For Siemens Gamesa, this principle seems to have been turned on its head – at least when it comes to launching recyclable wind turbine blades as the OEM announced Tuesday this week, four months after the big announcement from rivaling Vestas about research project Cetec, which aims to make recyclable composites from roughly 2030.
As Vestas was enjoying headlines and the goodwill of the world back in May, Siemens Gamesa was quietly building something else at its blade plant in Aalborg, Northern Denmark: actual recyclable blades – not tinkering with a concept that could manifest ten years in the future, but rather a component set to be shipped a few hundred kilometers south for installation at RWE's offshore wind farm Kaskasi.
"It's important for us to put action behind words. When we announce something such as this, we want to be sure we have tested the product and will be able to quickly supply completed, high-quality blades to customers," says Torben Bang, Siemens Gamesa's country manager for Denmark and chief commercial officer of the group's service division.
"A bird in the hand is worth two in the bush," Bang says.
French legal requirement from next year
Even though the news is finally out, details on the new blades' origins remain sparse. Whereas Vestas' undertaking began in the spring of 2016 in cooperation with the Danish Technological Institute and has now gotten epoxy producer Olin on board, Siemens Gamesa says its development had only been underway for "less than a year", while any potential partners are undisclosed.
However, that marketing such blades is a matter of haste is clear – not only because of the blemished public relations value of photographs showing heaps of blades dumped in landfills; also because the industry risks being overtaken by state policy.
Several nations such as Germany have long made dumping spent blades illegal. Meanwhile, the French government further tightened legislation on the matter last year. Effective from July 1 next year, 90 percent of a wind turbine's total mass, including at least 35 percent of the rotor and epoxy-laminated blades, must either be repurposed or recycled – a difficult task of compliance for conventional blades.
Beyond RWE, two other customers have already signed on to receive Siemens Gamesa's new product, and both of these are active on the French market. Besides state-owned utility Électricité de France, the country's undisputed main offshore wind player, German utility Wpd, which develops wind power both on land and at sea in France, has announced its plans to deploy the OEM's new blade.
Comparable to the car
Bang says the issue basically centers on the intersection of climate and commerce because the climate-friendly status of wind turbines is no given matter.

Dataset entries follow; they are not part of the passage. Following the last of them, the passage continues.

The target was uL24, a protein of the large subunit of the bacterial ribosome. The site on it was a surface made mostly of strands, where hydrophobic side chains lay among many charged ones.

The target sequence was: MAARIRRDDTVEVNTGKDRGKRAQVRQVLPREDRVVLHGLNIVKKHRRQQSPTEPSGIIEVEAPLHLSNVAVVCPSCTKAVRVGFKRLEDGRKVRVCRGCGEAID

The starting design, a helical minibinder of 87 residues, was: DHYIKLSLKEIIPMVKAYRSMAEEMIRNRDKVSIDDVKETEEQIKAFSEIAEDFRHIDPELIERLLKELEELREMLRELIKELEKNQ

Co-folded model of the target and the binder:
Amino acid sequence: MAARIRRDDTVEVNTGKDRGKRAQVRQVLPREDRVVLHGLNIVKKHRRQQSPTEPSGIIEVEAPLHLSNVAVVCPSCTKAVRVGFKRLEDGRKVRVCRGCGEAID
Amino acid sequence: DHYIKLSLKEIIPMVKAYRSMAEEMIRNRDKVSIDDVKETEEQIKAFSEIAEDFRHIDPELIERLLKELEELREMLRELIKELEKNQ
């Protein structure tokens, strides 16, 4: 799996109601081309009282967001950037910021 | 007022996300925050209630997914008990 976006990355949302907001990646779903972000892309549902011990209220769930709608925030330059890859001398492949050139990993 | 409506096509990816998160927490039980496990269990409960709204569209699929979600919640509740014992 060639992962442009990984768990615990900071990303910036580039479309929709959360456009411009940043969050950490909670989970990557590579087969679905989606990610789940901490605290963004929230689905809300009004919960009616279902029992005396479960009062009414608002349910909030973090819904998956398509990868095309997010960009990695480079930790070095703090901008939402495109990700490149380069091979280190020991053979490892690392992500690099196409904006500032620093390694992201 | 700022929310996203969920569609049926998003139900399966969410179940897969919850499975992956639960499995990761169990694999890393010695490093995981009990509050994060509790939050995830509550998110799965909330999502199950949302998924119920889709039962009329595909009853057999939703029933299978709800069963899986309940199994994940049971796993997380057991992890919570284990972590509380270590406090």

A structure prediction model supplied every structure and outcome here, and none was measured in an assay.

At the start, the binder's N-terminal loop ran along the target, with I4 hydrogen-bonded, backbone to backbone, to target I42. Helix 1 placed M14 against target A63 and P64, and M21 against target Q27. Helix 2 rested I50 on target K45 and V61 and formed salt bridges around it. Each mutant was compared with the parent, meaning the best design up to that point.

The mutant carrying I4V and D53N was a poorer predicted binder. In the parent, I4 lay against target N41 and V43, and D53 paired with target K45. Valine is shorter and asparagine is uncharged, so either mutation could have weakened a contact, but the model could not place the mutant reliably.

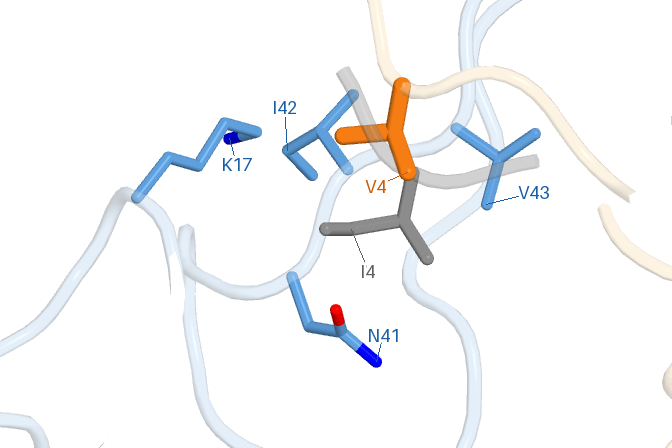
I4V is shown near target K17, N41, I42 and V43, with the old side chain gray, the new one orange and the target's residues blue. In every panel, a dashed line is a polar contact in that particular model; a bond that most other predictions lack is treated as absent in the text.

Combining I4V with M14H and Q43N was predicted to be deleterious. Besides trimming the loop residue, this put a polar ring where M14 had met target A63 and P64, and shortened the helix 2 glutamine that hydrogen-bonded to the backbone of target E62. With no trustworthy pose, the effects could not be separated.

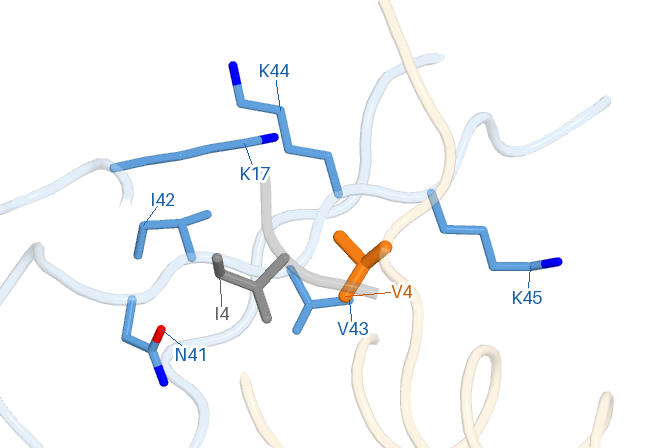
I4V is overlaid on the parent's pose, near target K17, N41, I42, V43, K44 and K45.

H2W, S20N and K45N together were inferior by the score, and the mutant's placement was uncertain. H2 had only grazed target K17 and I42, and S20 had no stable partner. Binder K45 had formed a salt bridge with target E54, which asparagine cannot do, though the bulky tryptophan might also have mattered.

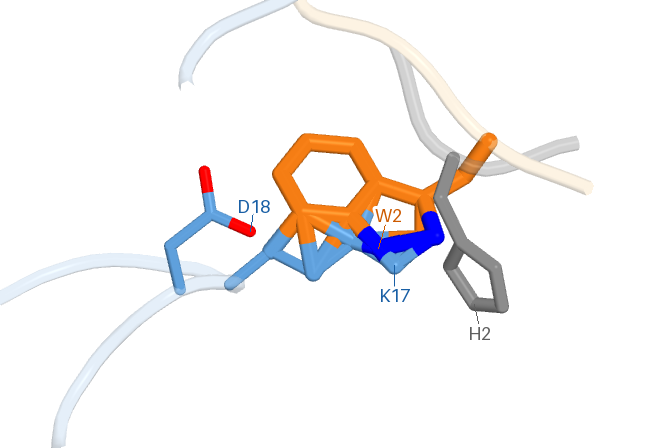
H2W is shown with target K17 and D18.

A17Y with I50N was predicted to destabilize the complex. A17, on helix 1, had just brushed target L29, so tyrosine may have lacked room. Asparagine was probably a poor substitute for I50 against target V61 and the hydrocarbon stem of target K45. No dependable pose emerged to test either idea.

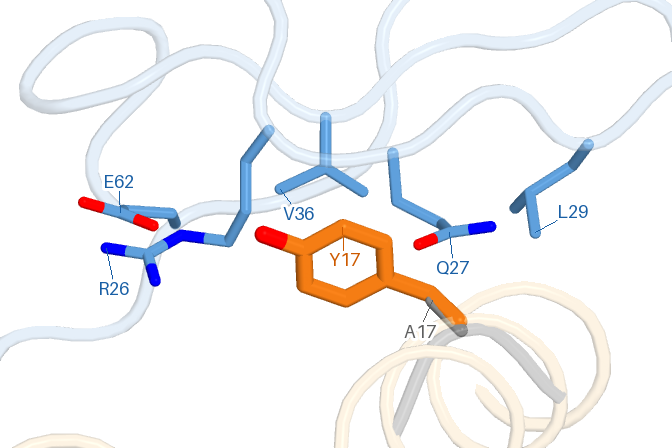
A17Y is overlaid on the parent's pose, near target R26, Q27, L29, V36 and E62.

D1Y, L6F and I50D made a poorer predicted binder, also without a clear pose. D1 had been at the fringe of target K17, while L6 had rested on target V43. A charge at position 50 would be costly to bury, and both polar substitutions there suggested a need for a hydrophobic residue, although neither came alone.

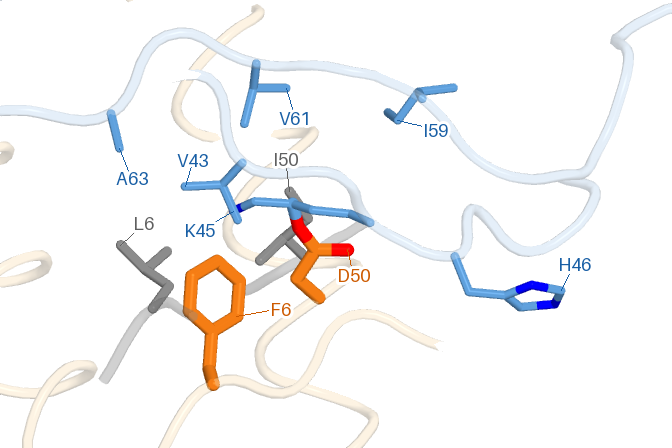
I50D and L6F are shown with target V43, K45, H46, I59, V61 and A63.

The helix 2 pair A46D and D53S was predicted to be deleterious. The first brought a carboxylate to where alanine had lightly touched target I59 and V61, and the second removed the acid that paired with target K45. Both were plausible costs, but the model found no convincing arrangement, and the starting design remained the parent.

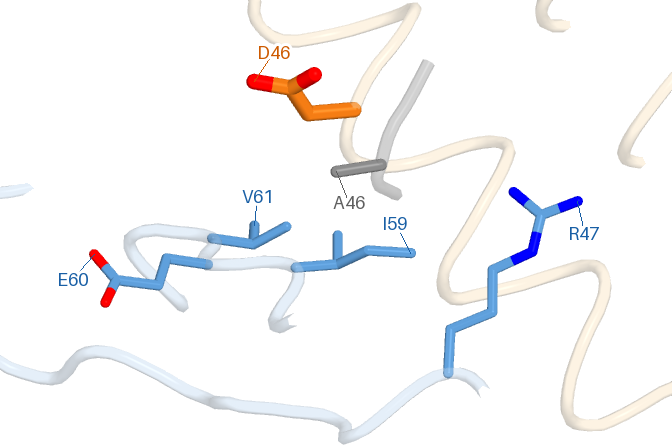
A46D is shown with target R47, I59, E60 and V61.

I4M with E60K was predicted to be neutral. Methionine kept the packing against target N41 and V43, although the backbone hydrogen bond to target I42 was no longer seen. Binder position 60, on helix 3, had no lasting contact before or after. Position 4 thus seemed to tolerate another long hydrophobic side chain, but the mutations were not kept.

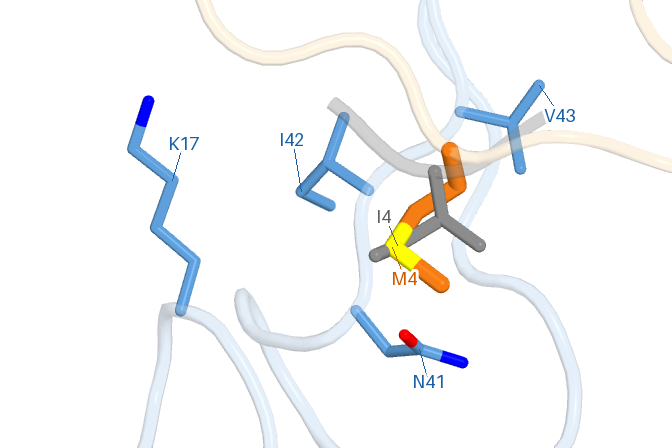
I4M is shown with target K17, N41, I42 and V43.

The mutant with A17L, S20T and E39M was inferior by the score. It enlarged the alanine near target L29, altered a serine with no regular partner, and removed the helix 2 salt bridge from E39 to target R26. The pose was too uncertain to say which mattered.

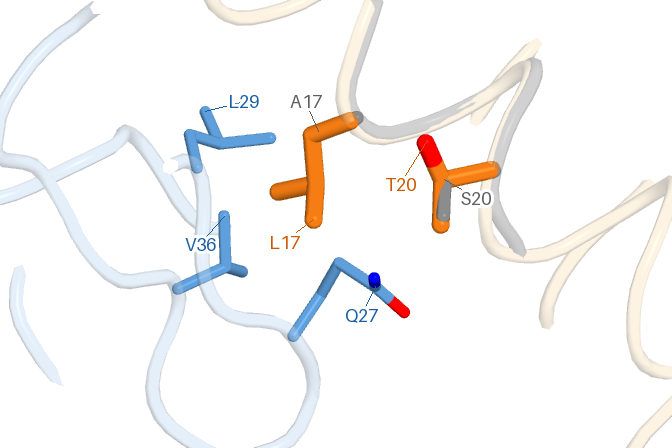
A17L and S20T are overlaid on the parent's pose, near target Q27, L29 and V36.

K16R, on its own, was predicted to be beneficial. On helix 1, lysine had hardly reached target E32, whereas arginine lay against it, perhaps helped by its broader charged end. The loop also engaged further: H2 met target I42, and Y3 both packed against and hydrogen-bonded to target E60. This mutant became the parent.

"A clever person told me a few years back that the wind turbine industry would soon become an environmental burden. He relayed an anecdote about how the automobile was first seen a pure marvel when first invented because it removed all the pollution horses had the habit of dropping behind themselves when they were used for transportation in cities," the service COO says:
"Back then people didn't imagine that cars would one day become the problem. The point was that if we don't figure out what to do with thousands of used blades, then we'll be replaced one day with something cleaner than wind turbines."
Wants to be the solution
Customers are already starting to raise their standard for sustainability. For instance, Siemens Gamesa's largest customer for offshore wind turbines, Ørsted, introduced an immediate ban on landfilling end-of-life blades in June this year – and despite such actions clearly circumventing public policy, suppliers are nonetheless obliged to comply if they want retain customers.
Although behind the business, there's also a softer aspect of this development:
"We have long had a burning desire to remove the hitherto environmental challenge of blades. As a company – and as a sector, I think it's fair to speak on behalf of – we are enormously focused on not being a problem because we actually want to be a solution," Bang states.